Original Creation Is Both Good and Limited

The creation story in Genesis tells of God’s original design which was good in all ways. And yet, scripture is clear that God’s picture of shalom in Genesis was limited. Like a seed that gives rise to a flourishing tree, Genesis lays the groundwork for the incredible extravaganza of full shalom when the kingdom comes in its fullness. Paul imagines this fullness when he writes how “no eye has seen and no ear has heard and no mind has conceived what God has prepared for those who love him” (1 Corinthians 2:9).

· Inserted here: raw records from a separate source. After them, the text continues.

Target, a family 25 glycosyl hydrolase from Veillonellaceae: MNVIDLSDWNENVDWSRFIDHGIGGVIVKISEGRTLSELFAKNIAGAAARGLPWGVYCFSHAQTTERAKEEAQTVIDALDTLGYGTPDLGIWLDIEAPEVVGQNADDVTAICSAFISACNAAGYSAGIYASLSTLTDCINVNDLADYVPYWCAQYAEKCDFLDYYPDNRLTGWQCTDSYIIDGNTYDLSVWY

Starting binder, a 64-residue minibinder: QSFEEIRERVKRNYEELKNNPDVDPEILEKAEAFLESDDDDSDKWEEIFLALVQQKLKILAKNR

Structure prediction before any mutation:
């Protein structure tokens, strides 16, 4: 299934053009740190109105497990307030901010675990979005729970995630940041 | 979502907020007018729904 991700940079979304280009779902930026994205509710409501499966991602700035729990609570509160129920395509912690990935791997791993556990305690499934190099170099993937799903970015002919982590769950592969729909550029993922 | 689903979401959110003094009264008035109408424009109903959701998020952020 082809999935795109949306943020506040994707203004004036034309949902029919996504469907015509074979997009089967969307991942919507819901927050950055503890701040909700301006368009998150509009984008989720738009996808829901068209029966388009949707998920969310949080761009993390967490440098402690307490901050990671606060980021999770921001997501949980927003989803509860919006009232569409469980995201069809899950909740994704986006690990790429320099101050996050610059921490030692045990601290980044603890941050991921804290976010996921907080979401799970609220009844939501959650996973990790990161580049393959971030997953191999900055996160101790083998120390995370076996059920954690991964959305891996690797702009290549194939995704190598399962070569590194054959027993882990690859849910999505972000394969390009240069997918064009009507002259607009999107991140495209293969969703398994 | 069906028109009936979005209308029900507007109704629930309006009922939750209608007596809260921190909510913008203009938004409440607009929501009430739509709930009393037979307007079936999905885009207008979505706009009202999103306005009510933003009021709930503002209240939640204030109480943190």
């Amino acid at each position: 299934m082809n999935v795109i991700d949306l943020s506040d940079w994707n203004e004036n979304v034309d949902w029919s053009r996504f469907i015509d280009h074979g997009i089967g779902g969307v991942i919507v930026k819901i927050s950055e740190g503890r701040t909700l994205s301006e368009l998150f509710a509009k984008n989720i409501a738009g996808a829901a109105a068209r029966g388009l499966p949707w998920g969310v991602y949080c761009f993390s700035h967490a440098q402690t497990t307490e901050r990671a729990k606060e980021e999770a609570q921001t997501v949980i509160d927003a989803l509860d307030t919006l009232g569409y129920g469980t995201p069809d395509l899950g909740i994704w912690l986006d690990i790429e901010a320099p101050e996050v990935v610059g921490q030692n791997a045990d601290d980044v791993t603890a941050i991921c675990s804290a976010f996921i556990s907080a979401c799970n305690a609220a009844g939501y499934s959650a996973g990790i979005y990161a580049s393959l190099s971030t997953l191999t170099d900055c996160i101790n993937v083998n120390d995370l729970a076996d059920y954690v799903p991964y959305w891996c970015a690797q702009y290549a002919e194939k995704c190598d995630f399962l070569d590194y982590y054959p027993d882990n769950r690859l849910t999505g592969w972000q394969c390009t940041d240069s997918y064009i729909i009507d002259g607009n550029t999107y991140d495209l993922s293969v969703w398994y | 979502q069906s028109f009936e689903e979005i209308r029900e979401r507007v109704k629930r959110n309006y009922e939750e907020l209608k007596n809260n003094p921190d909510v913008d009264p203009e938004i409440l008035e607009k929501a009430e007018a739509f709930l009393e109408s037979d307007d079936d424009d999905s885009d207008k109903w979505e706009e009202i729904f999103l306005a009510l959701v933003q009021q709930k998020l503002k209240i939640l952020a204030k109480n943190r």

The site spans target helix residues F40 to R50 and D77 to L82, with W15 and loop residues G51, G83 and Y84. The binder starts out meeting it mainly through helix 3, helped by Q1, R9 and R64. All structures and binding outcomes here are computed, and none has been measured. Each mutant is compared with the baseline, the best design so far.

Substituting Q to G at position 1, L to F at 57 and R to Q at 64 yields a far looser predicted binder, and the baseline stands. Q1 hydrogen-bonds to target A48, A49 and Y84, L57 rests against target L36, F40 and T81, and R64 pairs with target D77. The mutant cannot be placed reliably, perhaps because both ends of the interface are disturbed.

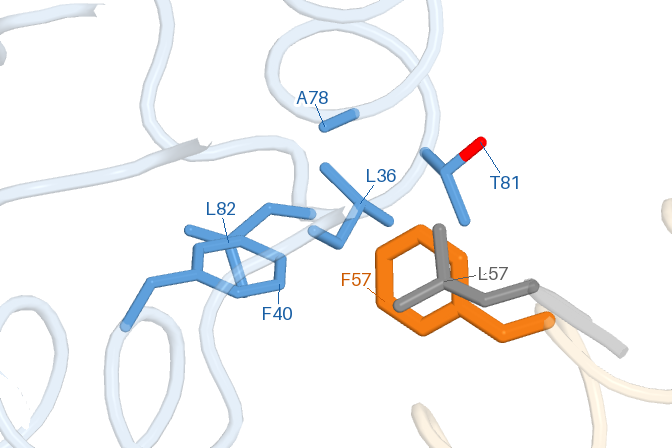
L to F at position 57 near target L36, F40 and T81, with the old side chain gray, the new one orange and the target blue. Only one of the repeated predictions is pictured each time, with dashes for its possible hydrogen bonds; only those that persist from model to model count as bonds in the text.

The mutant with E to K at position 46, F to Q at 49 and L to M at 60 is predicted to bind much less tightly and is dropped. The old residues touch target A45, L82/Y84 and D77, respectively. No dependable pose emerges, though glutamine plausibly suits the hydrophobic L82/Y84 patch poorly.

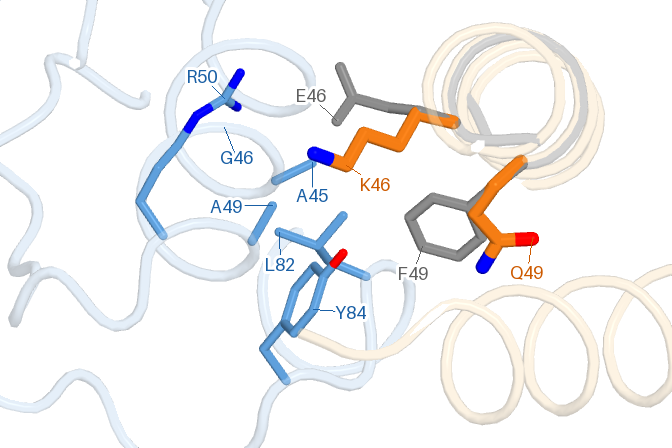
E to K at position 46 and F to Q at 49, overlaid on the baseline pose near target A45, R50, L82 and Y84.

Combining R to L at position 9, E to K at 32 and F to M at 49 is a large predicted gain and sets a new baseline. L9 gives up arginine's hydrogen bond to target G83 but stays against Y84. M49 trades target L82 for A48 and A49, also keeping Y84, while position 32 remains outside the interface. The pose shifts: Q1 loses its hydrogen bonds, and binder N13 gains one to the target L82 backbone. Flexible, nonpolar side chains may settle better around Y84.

In Genesis we see just the man and the woman - fully blessed, but only the beginning of God’s full plan. By the time we get to Isaiah in the Old Testament, we see that those who do not fit the gender and sexual identities of the first man and woman are invited into the kingdom as it comes in all its fullness:

To the eunuchs who keep my Sabbaths, who choose what pleases me and hold fast to my covenant—to them I will give within my temple and its walls a memorial and a name better than sons and daughters; I will give them an everlasting name that will endure forever. - Isaiah 55:4-5

And the mono-cultural picture of Genesis 1 similarly explodes into a diversity of human beauty by the time we get to Revelation:

There before me was a great multitude that no one could count, from every nation, tribe, people and language, standing before the throne and before the Lamb. - Revelation 7:9

It’s hard to conceive of what heaven’s like, but perhaps even from these short visions of it we might want to rethink how we pray and work today. Jesus taught us to pray for God’s kingdom to come on earth as it is in heaven - and if these are pictures of heaven, then certainly that’s what Jesus is up to creating here on earth. How might you be a part of bringing the Kingdom of Heaven to earth today?